*** Dataset records Section Begins ***

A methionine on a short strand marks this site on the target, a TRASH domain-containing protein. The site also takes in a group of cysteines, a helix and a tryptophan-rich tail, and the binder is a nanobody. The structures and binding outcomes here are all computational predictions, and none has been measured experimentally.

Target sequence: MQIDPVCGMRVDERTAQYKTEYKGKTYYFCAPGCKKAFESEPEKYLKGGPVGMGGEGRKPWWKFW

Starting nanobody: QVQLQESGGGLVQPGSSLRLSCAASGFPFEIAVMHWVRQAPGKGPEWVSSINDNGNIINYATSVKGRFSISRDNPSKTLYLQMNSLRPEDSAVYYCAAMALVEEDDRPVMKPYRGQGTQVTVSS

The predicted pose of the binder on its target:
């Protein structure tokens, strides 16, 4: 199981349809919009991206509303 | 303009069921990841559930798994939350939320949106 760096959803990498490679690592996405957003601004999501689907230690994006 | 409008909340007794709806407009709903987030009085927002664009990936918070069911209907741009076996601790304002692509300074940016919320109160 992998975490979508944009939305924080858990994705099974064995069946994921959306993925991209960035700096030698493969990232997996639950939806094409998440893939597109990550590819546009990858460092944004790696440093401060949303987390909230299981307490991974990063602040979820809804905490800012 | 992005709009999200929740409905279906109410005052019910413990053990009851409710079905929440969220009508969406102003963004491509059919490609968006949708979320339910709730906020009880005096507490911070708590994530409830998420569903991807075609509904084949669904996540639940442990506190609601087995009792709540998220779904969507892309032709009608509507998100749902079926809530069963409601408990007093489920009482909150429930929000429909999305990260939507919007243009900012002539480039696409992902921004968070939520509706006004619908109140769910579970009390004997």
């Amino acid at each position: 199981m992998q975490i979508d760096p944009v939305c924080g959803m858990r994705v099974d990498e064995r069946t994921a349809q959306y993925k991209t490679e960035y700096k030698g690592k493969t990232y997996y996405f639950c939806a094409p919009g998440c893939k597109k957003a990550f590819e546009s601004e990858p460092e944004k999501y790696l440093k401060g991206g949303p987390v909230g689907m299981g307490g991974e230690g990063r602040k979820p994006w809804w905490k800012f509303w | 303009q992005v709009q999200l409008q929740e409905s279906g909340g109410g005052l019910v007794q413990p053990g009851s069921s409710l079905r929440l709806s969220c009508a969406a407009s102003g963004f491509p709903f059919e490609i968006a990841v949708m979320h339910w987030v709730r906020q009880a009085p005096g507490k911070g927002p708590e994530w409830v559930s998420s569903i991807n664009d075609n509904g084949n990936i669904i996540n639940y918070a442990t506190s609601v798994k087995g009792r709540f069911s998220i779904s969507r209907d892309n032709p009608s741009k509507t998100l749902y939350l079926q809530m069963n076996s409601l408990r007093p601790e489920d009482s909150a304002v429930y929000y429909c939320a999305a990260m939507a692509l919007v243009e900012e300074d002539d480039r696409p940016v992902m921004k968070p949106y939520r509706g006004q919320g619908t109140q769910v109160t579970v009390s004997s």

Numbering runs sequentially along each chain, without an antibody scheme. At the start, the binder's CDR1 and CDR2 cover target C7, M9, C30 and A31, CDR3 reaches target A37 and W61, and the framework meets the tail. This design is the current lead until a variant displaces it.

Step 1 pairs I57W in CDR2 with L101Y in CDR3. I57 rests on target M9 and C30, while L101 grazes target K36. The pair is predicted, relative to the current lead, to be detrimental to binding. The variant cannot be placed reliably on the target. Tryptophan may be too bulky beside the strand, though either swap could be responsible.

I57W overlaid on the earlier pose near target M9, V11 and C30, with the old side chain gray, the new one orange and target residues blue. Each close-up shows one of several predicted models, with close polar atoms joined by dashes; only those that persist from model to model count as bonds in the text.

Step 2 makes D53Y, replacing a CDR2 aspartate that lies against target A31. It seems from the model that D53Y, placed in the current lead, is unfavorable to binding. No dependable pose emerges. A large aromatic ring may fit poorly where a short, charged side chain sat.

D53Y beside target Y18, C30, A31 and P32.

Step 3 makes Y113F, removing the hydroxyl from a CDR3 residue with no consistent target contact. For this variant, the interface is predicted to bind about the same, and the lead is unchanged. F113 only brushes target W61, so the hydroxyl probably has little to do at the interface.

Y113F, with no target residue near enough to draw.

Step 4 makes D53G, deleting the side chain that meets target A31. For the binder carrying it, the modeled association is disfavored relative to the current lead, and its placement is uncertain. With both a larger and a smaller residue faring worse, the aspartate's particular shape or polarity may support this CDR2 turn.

*** Dataset records Section Ends ***
*** Dataset records Section Begins ***

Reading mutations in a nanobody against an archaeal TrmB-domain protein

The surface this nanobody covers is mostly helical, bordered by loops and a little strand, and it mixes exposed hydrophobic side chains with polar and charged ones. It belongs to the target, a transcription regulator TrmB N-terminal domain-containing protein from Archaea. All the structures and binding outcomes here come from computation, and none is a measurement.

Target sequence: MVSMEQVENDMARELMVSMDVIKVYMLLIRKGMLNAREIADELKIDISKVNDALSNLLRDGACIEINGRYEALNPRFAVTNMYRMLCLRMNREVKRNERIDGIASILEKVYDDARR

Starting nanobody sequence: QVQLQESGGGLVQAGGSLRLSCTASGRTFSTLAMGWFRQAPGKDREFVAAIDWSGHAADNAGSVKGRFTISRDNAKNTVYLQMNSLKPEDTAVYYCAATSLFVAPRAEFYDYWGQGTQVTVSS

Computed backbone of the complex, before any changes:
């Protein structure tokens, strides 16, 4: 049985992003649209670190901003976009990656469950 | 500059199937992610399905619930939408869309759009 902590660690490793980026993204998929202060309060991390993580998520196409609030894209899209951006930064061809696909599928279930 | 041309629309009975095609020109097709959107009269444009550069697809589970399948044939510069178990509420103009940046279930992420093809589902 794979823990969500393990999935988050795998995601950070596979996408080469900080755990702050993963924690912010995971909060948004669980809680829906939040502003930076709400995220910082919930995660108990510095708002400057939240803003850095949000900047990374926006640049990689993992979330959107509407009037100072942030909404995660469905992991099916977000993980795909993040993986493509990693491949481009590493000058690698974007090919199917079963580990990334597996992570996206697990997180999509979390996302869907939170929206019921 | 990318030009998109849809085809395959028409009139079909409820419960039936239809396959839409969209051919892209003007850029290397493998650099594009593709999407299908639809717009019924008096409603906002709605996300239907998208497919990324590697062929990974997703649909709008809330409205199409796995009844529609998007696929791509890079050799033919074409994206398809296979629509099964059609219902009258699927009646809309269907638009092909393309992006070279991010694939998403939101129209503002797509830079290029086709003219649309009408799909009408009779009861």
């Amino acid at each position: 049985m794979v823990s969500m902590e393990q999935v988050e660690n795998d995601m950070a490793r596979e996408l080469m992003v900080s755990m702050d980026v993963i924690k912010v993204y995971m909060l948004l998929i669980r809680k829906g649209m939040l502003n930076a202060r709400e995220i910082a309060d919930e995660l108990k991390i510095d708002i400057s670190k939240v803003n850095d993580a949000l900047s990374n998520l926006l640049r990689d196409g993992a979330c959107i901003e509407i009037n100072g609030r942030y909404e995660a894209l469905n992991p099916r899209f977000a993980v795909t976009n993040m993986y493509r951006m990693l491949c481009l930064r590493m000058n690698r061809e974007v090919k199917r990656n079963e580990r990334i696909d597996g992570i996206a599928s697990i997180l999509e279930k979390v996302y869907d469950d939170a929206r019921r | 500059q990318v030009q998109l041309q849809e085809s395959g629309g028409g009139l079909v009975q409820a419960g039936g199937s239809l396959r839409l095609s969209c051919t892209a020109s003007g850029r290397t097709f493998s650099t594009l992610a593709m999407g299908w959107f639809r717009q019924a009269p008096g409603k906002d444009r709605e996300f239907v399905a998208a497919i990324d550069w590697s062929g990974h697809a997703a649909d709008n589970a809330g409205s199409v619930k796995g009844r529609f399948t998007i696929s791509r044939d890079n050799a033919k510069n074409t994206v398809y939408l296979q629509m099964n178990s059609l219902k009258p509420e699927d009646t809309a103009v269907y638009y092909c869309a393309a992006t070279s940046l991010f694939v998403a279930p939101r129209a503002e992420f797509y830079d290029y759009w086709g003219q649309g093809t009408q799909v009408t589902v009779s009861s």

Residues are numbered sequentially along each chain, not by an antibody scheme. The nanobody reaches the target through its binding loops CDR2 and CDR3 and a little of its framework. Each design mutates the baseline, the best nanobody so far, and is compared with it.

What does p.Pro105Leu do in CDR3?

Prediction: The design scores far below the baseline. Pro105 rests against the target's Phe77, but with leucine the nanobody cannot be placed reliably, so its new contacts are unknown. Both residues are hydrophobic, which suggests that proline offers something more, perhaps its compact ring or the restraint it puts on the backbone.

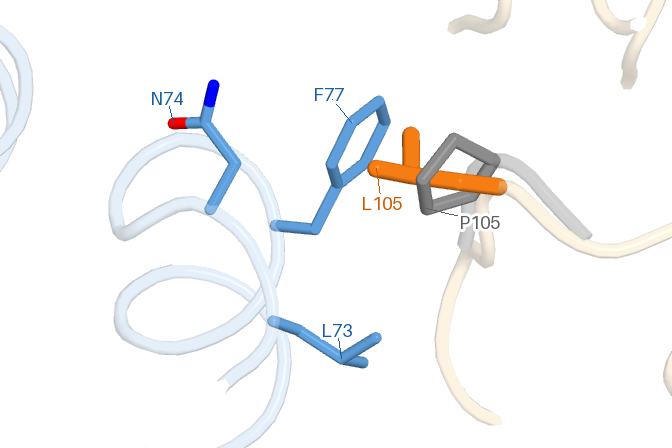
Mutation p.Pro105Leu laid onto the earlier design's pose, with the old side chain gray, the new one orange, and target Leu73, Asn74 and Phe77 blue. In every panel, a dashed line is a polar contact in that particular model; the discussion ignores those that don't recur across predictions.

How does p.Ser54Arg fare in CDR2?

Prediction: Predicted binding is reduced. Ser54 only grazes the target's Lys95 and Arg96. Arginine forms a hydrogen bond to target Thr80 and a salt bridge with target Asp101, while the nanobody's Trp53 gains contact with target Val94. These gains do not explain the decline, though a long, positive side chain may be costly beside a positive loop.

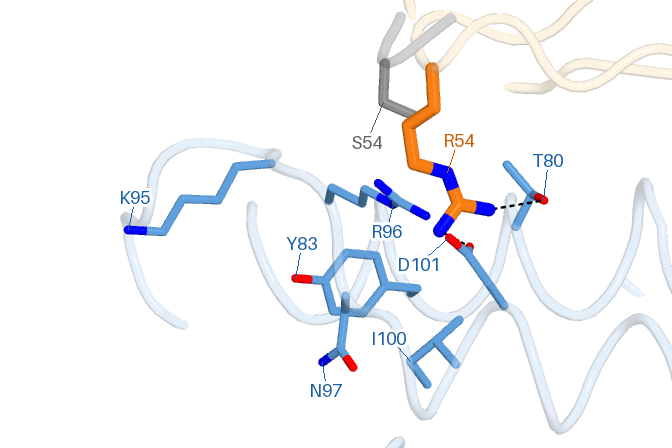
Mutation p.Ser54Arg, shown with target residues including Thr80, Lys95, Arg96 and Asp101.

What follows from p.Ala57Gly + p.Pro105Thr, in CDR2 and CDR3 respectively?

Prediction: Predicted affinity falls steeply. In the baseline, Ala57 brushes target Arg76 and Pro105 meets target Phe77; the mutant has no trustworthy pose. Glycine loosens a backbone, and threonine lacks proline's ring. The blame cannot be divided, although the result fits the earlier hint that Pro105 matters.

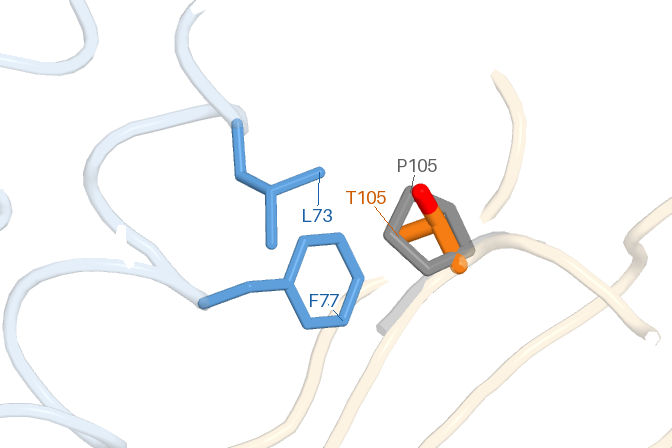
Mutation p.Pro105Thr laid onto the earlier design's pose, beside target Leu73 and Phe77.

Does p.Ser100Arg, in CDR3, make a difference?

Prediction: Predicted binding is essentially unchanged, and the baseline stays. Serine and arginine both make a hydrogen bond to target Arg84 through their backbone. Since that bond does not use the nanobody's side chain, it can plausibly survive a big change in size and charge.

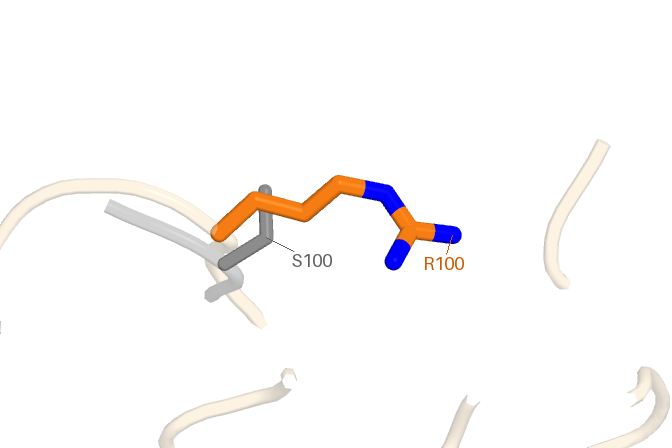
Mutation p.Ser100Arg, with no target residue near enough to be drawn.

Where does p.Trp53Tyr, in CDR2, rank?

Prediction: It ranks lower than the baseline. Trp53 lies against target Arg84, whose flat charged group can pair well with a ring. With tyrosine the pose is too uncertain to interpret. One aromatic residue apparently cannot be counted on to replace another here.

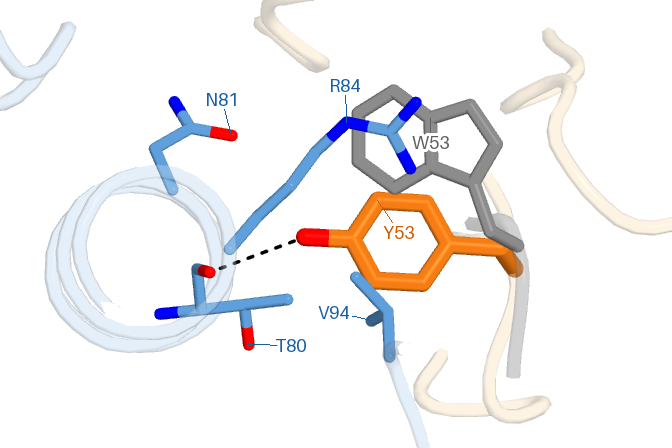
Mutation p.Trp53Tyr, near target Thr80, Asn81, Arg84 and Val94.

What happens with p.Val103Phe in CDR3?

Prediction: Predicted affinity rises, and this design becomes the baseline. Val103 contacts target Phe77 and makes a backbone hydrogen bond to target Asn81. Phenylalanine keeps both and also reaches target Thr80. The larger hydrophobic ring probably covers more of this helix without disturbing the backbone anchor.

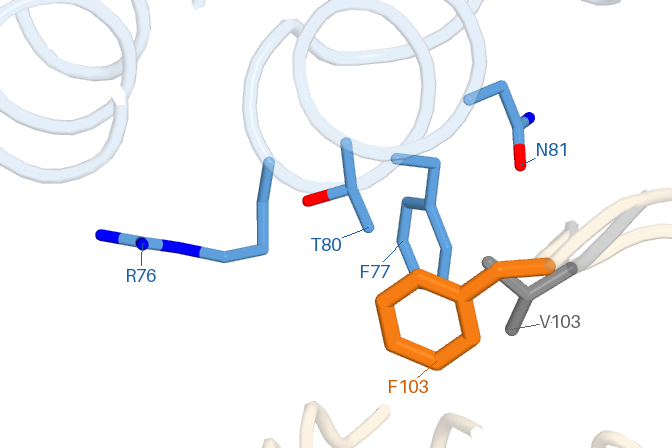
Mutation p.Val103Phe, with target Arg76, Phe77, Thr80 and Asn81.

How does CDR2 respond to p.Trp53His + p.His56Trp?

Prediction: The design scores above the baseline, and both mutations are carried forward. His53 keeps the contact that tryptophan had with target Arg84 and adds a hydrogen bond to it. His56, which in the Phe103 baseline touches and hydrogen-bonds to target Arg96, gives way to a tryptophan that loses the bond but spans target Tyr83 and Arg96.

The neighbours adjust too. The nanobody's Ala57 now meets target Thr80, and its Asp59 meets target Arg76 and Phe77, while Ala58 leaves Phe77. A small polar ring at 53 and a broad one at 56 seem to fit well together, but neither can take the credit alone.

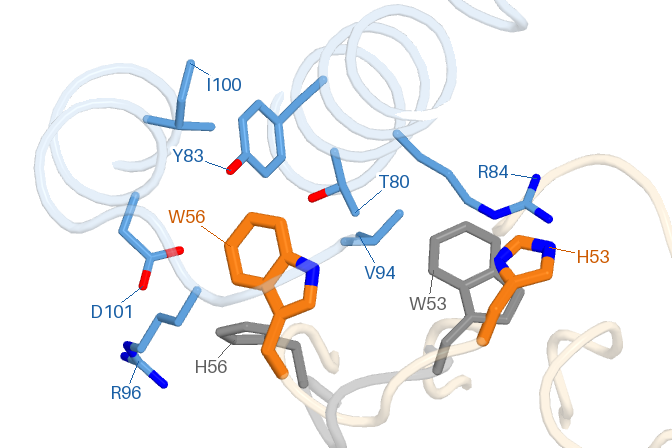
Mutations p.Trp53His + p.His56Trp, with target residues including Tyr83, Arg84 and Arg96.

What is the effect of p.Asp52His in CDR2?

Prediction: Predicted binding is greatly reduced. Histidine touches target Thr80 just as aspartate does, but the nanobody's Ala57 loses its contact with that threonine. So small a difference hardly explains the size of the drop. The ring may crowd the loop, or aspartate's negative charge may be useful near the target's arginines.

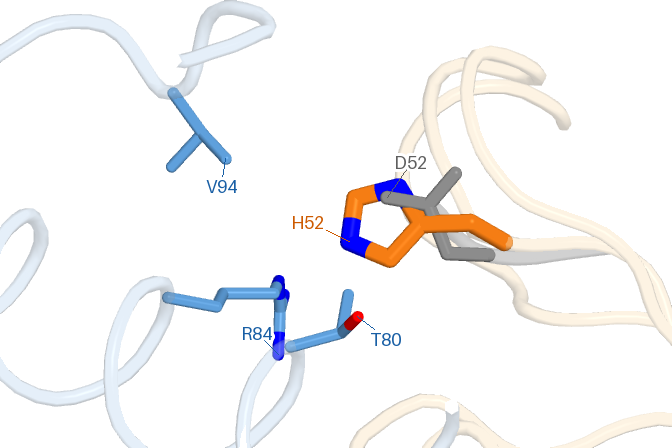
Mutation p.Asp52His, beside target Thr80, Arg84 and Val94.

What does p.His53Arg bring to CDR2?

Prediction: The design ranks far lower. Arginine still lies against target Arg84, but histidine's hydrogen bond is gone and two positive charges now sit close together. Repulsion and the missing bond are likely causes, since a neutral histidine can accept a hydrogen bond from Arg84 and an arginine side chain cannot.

*** Dataset records Section Ends ***

**What is needed:** Where a line of the data contains "including", copy that line.

**Written answer:**
Mutation p.Ser54Arg, shown with target residues including Thr80, Lys95, Arg96 and Asp101.
Mutations p.Trp53His + p.His56Trp, with target residues including Tyr83, Arg84 and Arg96.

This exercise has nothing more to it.